What happens if a user loses their phone?

They sign in with a backup/recovery code, then re-enrol a new device. That is why you must generate and show one-time recovery codes (via django-otp's static-token device) at enrolment. As a fallback, an admin can delete the user's TOTP device to reset MFA.

Is TOTP secure enough, or should I add passkeys?

TOTP is a solid baseline and far better than passwords alone, but it is not phishing-resistant — codes can be relayed by a fake login page.
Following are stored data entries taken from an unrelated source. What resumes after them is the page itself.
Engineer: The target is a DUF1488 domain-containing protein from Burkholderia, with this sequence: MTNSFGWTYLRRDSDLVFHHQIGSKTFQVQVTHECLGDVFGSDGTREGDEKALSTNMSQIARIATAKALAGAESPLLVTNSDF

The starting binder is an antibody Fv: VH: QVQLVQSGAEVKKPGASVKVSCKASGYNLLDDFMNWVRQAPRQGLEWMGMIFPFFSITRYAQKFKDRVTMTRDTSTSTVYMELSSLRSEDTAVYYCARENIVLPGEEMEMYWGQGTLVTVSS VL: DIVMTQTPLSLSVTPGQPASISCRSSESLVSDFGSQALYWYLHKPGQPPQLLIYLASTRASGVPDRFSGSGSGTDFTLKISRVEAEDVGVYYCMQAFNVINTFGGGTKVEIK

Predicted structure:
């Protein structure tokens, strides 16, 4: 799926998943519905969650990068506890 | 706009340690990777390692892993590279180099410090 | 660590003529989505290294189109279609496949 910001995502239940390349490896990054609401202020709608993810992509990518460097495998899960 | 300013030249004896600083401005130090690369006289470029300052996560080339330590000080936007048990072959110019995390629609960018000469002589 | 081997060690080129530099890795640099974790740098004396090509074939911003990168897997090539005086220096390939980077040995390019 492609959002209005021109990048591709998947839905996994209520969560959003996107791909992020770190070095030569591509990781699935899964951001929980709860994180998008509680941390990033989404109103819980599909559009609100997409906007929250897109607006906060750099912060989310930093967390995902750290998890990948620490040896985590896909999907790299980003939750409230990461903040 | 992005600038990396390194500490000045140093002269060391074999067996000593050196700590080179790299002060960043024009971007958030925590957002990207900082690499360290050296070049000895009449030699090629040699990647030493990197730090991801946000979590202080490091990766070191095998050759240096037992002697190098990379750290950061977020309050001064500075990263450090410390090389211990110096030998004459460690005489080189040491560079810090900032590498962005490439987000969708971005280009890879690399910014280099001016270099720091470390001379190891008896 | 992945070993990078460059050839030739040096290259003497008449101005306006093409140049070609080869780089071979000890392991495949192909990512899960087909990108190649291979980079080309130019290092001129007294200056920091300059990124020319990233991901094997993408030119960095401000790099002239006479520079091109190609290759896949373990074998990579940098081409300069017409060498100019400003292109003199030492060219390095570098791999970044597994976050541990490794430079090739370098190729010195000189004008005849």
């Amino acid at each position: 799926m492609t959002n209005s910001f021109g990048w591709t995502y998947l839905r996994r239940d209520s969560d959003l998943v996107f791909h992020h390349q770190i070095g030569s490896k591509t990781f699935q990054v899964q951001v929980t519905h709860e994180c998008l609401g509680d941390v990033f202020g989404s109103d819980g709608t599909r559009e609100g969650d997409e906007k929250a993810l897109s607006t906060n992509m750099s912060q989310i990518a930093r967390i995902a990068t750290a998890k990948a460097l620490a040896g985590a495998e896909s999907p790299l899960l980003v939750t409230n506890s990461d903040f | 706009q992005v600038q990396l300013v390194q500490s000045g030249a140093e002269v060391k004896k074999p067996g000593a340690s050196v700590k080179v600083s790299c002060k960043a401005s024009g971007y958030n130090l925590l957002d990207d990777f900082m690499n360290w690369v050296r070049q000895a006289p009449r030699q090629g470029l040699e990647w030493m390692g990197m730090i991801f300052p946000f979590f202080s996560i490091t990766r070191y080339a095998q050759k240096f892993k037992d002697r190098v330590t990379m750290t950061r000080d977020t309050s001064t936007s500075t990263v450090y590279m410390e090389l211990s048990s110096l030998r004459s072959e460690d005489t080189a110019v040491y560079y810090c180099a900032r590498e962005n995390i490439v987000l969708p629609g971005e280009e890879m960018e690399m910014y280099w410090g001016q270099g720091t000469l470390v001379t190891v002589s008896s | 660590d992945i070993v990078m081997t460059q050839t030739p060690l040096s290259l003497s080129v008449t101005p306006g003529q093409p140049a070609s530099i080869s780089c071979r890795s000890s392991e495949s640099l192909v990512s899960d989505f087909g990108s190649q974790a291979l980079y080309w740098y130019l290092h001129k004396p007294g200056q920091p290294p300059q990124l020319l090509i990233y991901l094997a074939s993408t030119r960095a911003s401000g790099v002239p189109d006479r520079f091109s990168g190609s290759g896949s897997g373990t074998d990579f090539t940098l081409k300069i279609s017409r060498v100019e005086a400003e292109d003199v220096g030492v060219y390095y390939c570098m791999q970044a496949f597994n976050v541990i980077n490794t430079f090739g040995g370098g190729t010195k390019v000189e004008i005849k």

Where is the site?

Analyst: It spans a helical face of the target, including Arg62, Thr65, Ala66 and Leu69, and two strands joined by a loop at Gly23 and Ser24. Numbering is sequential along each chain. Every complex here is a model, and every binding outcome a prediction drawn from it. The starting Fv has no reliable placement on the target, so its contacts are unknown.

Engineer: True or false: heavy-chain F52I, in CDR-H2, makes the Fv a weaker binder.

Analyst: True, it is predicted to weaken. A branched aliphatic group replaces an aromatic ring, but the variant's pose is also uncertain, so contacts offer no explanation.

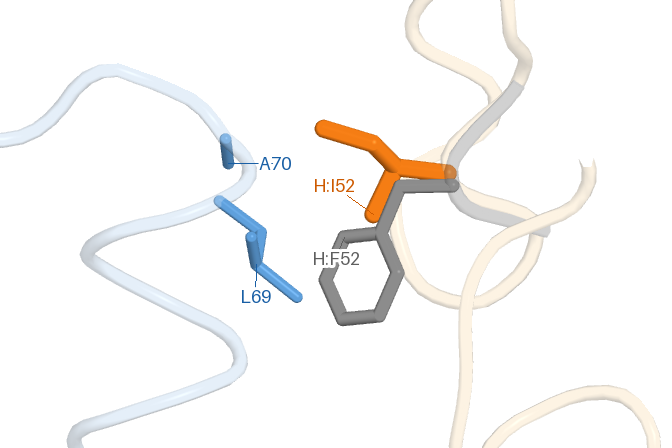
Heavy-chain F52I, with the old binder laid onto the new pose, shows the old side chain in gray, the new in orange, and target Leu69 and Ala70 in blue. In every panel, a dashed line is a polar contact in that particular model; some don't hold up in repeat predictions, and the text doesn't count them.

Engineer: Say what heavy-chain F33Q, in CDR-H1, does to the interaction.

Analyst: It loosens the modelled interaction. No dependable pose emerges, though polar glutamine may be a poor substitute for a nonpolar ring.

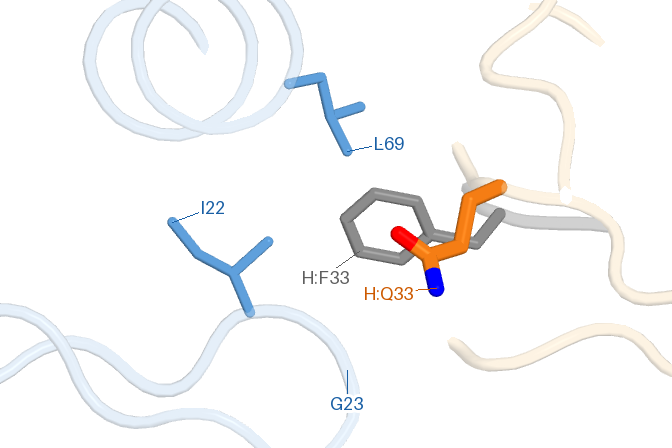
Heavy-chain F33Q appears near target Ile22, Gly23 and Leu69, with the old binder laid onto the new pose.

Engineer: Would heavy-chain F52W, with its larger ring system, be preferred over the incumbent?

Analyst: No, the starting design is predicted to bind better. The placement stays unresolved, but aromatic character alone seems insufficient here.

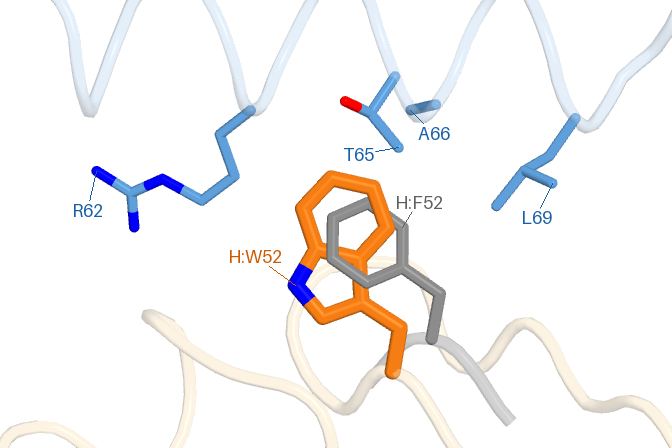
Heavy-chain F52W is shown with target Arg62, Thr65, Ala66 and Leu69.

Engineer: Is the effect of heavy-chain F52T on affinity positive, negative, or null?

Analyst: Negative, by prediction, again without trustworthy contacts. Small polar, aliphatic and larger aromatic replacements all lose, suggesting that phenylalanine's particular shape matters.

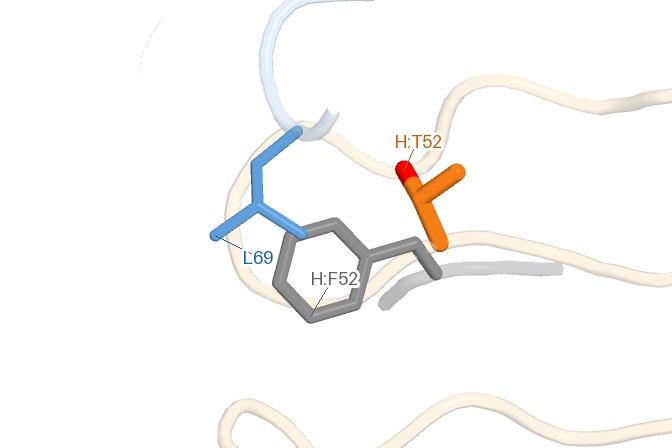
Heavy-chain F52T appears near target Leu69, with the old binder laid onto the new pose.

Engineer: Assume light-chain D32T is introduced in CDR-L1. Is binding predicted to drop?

For admins and high-risk accounts, add WebAuthn/passkeys (FIDO2), which bind the credential to your site's origin and cannot be phished.

How do I enforce MFA across my Django site?

Install OTPMiddleware after AuthenticationMiddleware, then gate views with the @otp_required decorator or check request.user.is_verified(). Set LOGIN_URL = "two_factor:login" so unauthenticated users are routed through the 2FA-aware login flow.

Can I require MFA for the Django admin?

Yes. django-two-factor-auth can patch the admin so staff must pass a second factor — swap in its AdminSiteOTPRequired admin site (or use its patch helper) so the admin login enforces MFA for every staff user.